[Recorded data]

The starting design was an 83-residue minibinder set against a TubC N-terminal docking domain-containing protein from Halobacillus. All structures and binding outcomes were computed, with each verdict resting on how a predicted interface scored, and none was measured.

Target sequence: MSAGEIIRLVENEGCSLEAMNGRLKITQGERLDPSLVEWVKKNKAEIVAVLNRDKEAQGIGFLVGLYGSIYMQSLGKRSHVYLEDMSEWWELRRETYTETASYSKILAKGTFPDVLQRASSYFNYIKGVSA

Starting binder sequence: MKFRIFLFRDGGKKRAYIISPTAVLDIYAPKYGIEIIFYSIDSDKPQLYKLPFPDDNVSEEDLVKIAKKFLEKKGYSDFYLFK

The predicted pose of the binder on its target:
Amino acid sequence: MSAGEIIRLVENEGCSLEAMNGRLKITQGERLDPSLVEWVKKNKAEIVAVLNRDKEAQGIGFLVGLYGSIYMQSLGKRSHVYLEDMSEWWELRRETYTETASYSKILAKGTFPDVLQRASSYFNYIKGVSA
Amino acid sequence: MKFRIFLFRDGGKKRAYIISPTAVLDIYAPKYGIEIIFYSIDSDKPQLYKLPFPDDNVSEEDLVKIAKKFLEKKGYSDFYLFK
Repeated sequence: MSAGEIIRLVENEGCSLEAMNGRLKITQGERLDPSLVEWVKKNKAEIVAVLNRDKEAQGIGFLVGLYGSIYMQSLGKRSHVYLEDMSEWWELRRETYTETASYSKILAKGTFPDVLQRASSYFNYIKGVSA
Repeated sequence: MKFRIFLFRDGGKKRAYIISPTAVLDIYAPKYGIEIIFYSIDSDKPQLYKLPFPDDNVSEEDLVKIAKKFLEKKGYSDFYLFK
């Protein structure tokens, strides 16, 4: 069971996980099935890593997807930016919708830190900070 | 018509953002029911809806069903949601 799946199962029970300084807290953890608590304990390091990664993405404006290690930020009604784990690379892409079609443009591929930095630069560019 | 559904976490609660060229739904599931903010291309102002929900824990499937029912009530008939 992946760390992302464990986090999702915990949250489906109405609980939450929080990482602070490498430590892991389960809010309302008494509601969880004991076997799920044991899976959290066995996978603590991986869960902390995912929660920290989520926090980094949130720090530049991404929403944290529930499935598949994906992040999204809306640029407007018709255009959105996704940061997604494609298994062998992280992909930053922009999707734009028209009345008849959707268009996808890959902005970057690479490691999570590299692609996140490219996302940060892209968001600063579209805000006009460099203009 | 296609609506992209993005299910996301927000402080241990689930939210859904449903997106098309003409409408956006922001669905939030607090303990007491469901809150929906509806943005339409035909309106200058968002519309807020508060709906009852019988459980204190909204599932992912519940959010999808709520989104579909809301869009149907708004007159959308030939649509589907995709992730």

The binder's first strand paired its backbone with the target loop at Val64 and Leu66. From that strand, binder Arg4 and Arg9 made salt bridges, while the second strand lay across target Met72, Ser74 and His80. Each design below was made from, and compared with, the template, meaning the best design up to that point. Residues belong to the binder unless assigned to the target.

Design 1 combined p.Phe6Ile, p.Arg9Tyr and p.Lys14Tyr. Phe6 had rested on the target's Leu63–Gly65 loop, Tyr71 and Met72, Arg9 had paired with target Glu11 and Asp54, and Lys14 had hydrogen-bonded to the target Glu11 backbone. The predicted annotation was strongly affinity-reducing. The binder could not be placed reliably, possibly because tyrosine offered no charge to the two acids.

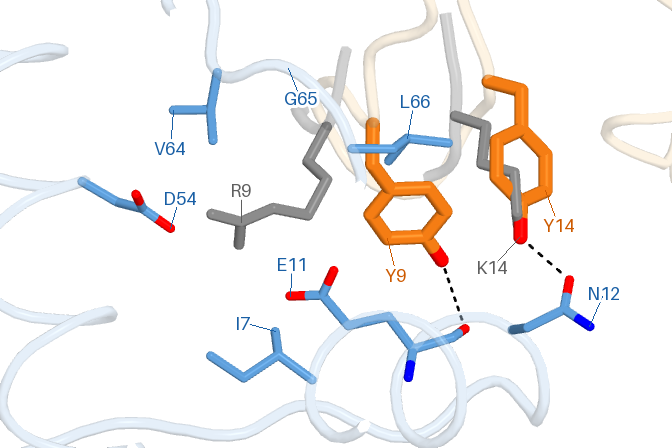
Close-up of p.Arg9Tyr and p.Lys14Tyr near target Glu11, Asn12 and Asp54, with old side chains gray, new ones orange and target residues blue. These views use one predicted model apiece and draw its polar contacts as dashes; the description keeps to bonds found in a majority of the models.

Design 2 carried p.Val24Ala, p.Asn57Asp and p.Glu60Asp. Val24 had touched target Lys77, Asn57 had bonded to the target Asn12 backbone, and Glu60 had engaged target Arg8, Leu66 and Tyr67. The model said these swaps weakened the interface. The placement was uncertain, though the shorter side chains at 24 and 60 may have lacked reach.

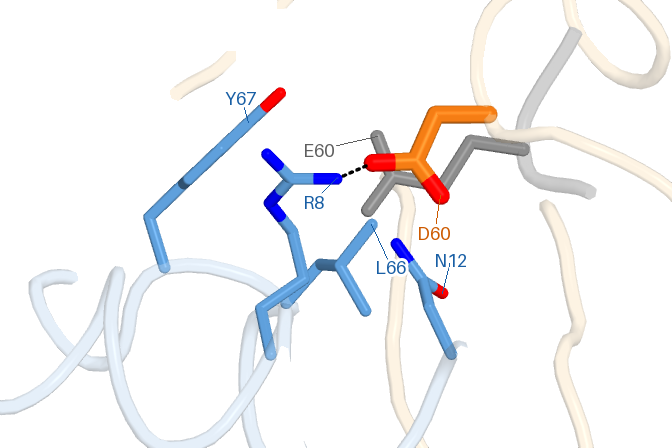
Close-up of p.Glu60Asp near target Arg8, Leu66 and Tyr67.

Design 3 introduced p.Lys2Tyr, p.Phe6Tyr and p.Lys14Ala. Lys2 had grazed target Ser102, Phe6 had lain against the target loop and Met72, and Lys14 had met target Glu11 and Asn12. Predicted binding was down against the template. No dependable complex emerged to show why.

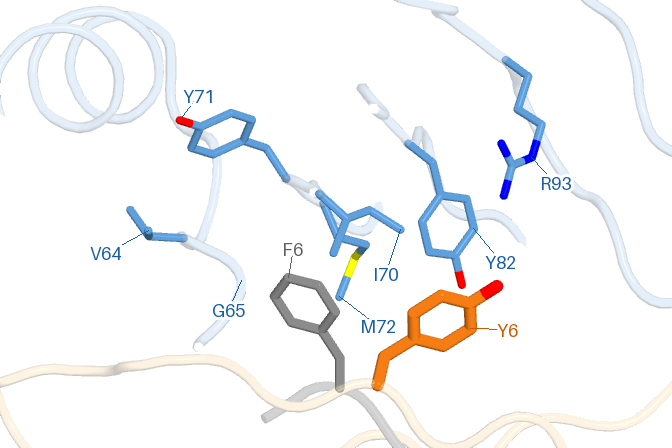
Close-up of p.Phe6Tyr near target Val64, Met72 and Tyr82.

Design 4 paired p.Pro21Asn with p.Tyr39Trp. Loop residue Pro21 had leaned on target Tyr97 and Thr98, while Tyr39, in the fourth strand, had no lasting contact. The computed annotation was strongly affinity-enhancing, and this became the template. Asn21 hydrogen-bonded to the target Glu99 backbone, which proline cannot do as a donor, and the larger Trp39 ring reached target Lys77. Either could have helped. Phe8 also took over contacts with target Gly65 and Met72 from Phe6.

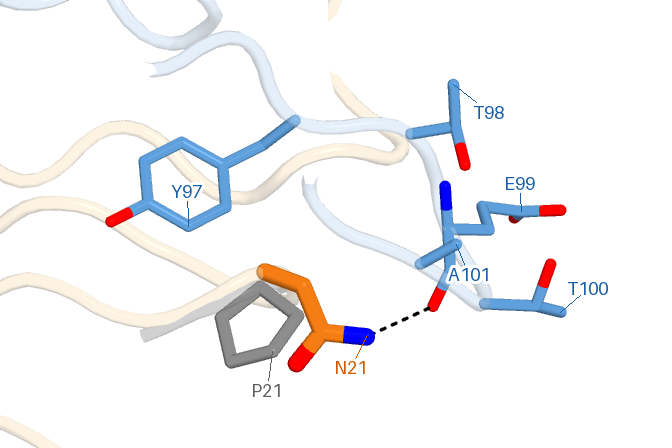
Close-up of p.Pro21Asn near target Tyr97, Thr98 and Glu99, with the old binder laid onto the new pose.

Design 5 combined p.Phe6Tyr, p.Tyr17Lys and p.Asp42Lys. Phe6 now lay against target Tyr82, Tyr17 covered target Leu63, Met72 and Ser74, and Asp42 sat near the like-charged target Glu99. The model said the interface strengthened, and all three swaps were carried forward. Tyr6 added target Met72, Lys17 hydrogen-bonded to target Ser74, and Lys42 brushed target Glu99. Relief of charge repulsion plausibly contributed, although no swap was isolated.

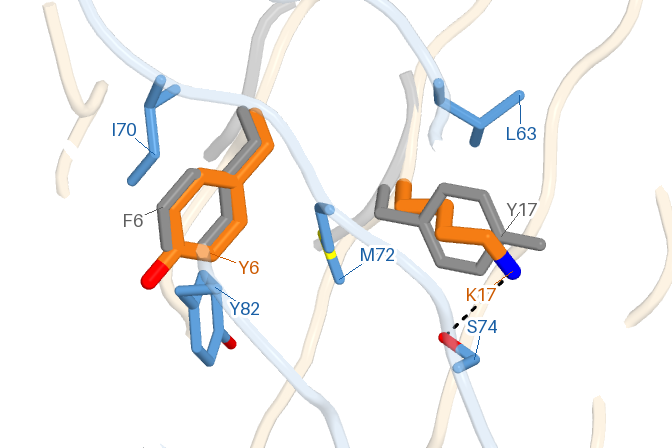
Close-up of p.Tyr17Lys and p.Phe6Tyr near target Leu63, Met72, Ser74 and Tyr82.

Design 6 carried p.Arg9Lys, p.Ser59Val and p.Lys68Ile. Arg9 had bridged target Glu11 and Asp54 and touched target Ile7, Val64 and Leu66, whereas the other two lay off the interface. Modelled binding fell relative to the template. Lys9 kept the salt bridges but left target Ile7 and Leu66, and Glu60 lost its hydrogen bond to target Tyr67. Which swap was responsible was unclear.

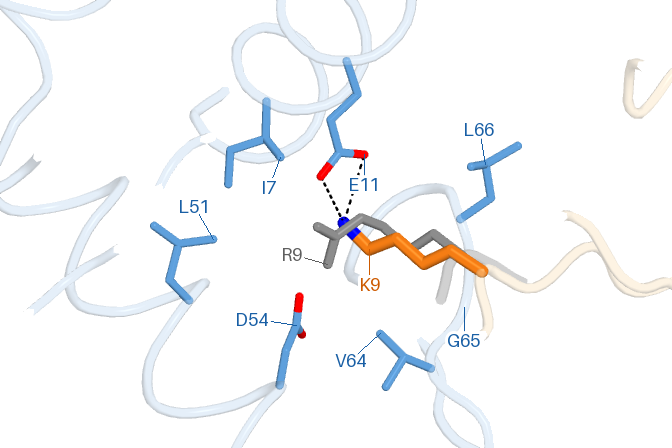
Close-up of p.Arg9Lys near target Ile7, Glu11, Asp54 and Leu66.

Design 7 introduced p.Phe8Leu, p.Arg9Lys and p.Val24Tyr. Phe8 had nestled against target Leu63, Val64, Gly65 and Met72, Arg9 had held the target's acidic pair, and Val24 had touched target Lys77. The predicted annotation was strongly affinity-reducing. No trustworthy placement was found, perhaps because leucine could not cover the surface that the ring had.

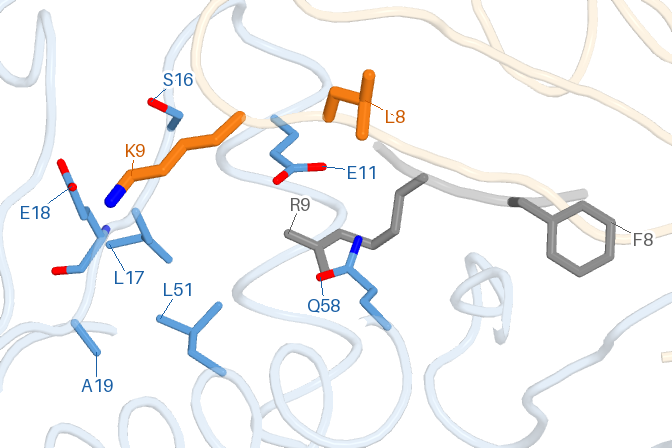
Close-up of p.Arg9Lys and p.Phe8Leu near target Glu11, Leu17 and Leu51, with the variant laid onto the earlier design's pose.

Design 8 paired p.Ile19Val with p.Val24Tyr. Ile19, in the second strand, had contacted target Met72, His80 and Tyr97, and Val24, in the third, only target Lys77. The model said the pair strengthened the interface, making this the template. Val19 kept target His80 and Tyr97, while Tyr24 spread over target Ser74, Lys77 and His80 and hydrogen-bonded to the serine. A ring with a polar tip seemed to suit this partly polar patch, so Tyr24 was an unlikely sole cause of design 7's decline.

◆ **What you need to do**:
For this exercise, return exactly the lines above from the line with "Design 5 combined" through the line with "Close-up of p.Arg9Lys near", both included. Do not copy the pictures.

◆ **Output for this task**:
Design 5 combined p.Phe6Tyr, p.Tyr17Lys and p.Asp42Lys. Phe6 now lay against target Tyr82, Tyr17 covered target Leu63, Met72 and Ser74, and Asp42 sat near the like-charged target Glu99. The model said the interface strengthened, and all three swaps were carried forward. Tyr6 added target Met72, Lys17 hydrogen-bonded to target Ser74, and Lys42 brushed target Glu99. Relief of charge repulsion plausibly contributed, although no swap was isolated.

Close-up of p.Tyr17Lys and p.Phe6Tyr near target Leu63, Met72, Ser74 and Tyr82.

Design 6 carried p.Arg9Lys, p.Ser59Val and p.Lys68Ile. Arg9 had bridged target Glu11 and Asp54 and touched target Ile7, Val64 and Leu66, whereas the other two lay off the interface. Modelled binding fell relative to the template. Lys9 kept the salt bridges but left target Ile7 and Leu66, and Glu60 lost its hydrogen bond to target Tyr67. Which swap was responsible was unclear.

Close-up of p.Arg9Lys near target Ile7, Glu11, Asp54 and Leu66.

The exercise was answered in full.